*Record extracts*:
--*--

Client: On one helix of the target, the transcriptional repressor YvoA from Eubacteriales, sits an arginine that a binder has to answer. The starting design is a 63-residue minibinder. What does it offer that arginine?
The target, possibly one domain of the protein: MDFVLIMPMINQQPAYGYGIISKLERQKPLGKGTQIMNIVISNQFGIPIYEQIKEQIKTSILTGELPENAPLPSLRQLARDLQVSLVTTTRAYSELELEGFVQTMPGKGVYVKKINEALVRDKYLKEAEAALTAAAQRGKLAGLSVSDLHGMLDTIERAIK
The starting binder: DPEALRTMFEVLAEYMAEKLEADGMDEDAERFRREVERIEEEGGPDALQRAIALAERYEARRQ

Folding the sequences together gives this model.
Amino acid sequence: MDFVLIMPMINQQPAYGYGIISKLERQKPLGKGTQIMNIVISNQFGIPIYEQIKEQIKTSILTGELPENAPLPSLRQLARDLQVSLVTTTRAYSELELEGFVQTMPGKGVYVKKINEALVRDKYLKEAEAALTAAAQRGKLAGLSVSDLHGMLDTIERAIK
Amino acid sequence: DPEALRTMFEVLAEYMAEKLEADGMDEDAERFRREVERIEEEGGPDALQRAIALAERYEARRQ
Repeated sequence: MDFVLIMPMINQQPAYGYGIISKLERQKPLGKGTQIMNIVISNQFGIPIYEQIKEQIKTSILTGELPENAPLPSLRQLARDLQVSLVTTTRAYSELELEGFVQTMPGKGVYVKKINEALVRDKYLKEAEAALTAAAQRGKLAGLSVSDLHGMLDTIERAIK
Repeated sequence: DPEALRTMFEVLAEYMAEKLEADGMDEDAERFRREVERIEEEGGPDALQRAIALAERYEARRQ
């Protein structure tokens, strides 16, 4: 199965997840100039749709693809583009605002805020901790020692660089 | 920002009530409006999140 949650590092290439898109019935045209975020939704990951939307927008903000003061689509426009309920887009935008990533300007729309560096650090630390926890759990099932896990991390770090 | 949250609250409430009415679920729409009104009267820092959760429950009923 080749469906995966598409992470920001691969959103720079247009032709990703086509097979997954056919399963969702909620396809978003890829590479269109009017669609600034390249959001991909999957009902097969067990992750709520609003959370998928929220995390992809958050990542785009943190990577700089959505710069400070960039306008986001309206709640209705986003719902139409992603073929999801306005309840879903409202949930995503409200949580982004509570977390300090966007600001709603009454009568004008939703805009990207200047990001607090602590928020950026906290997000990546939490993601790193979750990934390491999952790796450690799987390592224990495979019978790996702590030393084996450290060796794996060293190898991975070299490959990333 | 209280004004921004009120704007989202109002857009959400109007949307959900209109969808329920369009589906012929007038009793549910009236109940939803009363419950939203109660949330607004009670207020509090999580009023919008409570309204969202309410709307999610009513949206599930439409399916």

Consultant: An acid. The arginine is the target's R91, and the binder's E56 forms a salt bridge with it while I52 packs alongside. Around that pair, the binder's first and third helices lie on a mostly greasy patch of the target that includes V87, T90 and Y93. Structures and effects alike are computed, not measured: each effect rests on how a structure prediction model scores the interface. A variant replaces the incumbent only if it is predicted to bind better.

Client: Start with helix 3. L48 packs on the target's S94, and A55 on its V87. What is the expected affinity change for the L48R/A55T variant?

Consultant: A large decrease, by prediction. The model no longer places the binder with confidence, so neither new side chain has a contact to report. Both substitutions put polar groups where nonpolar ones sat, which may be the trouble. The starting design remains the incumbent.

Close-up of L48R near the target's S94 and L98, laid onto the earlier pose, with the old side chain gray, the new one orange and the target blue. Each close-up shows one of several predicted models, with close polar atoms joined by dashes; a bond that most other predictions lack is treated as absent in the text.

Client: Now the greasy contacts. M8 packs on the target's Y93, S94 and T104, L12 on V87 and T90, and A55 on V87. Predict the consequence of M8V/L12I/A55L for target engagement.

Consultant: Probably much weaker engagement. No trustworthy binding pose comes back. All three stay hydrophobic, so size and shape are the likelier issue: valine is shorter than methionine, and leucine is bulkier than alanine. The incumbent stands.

--*--

Repeat each record exactly. Omit nothing.

*Your solution*:
Client: On one helix of the target, the transcriptional repressor YvoA from Eubacteriales, sits an arginine that a binder has to answer. The starting design is a 63-residue minibinder. What does it offer that arginine?
The target, possibly one domain of the protein: MDFVLIMPMINQQPAYGYGIISKLERQKPLGKGTQIMNIVISNQFGIPIYEQIKEQIKTSILTGELPENAPLPSLRQLARDLQVSLVTTTRAYSELELEGFVQTMPGKGVYVKKINEALVRDKYLKEAEAALTAAAQRGKLAGLSVSDLHGMLDTIERAIK
The starting binder: DPEALRTMFEVLAEYMAEKLEADGMDEDAERFRREVERIEEEGGPDALQRAIALAERYEARRQ

Folding the sequences together gives this model.
Amino acid sequence: MDFVLIMPMINQQPAYGYGIISKLERQKPLGKGTQIMNIVISNQFGIPIYEQIKEQIKTSILTGELPENAPLPSLRQLARDLQVSLVTTTRAYSELELEGFVQTMPGKGVYVKKINEALVRDKYLKEAEAALTAAAQRGKLAGLSVSDLHGMLDTIERAIK
Amino acid sequence: DPEALRTMFEVLAEYMAEKLEADGMDEDAERFRREVERIEEEGGPDALQRAIALAERYEARRQ
Repeated sequence: MDFVLIMPMINQQPAYGYGIISKLERQKPLGKGTQIMNIVISNQFGIPIYEQIKEQIKTSILTGELPENAPLPSLRQLARDLQVSLVTTTRAYSELELEGFVQTMPGKGVYVKKINEALVRDKYLKEAEAALTAAAQRGKLAGLSVSDLHGMLDTIERAIK
Repeated sequence: DPEALRTMFEVLAEYMAEKLEADGMDEDAERFRREVERIEEEGGPDALQRAIALAERYEARRQ
């Protein structure tokens, strides 16, 4: 199965997840100039749709693809583009605002805020901790020692660089 | 920002009530409006999140 949650590092290439898109019935045209975020939704990951939307927008903000003061689509426009309920887009935008990533300007729309560096650090630390926890759990099932896990991390770090 | 949250609250409430009415679920729409009104009267820092959760429950009923 080749469906995966598409992470920001691969959103720079247009032709990703086509097979997954056919399963969702909620396809978003890829590479269109009017669609600034390249959001991909999957009902097969067990992750709520609003959370998928929220995390992809958050990542785009943190990577700089959505710069400070960039306008986001309206709640209705986003719902139409992603073929999801306005309840879903409202949930995503409200949580982004509570977390300090966007600001709603009454009568004008939703805009990207200047990001607090602590928020950026906290997000990546939490993601790193979750990934390491999952790796450690799987390592224990495979019978790996702590030393084996450290060796794996060293190898991975070299490959990333 | 209280004004921004009120704007989202109002857009959400109007949307959900209109969808329920369009589906012929007038009793549910009236109940939803009363419950939203109660949330607004009670207020509090999580009023919008409570309204969202309410709307999610009513949206599930439409399916």

Consultant: An acid. The arginine is the target's R91, and the binder's E56 forms a salt bridge with it while I52 packs alongside. Around that pair, the binder's first and third helices lie on a mostly greasy patch of the target that includes V87, T90 and Y93. Structures and effects alike are computed, not measured: each effect rests on how a structure prediction model scores the interface. A variant replaces the incumbent only if it is predicted to bind better.

Client: Start with helix 3. L48 packs on the target's S94, and A55 on its V87. What is the expected affinity change for the L48R/A55T variant?

Consultant: A large decrease, by prediction. The model no longer places the binder with confidence, so neither new side chain has a contact to report. Both substitutions put polar groups where nonpolar ones sat, which may be the trouble. The starting design remains the incumbent.

Close-up of L48R near the target's S94 and L98, laid onto the earlier pose, with the old side chain gray, the new one orange and the target blue. Each close-up shows one of several predicted models, with close polar atoms joined by dashes; a bond that most other predictions lack is treated as absent in the text.

Client: Now the greasy contacts. M8 packs on the target's Y93, S94 and T104, L12 on V87 and T90, and A55 on V87. Predict the consequence of M8V/L12I/A55L for target engagement.

Consultant: Probably much weaker engagement. No trustworthy binding pose comes back. All three stay hydrophobic, so size and shape are the likelier issue: valine is shorter than methionine, and leucine is bulkier than alanine. The incumbent stands.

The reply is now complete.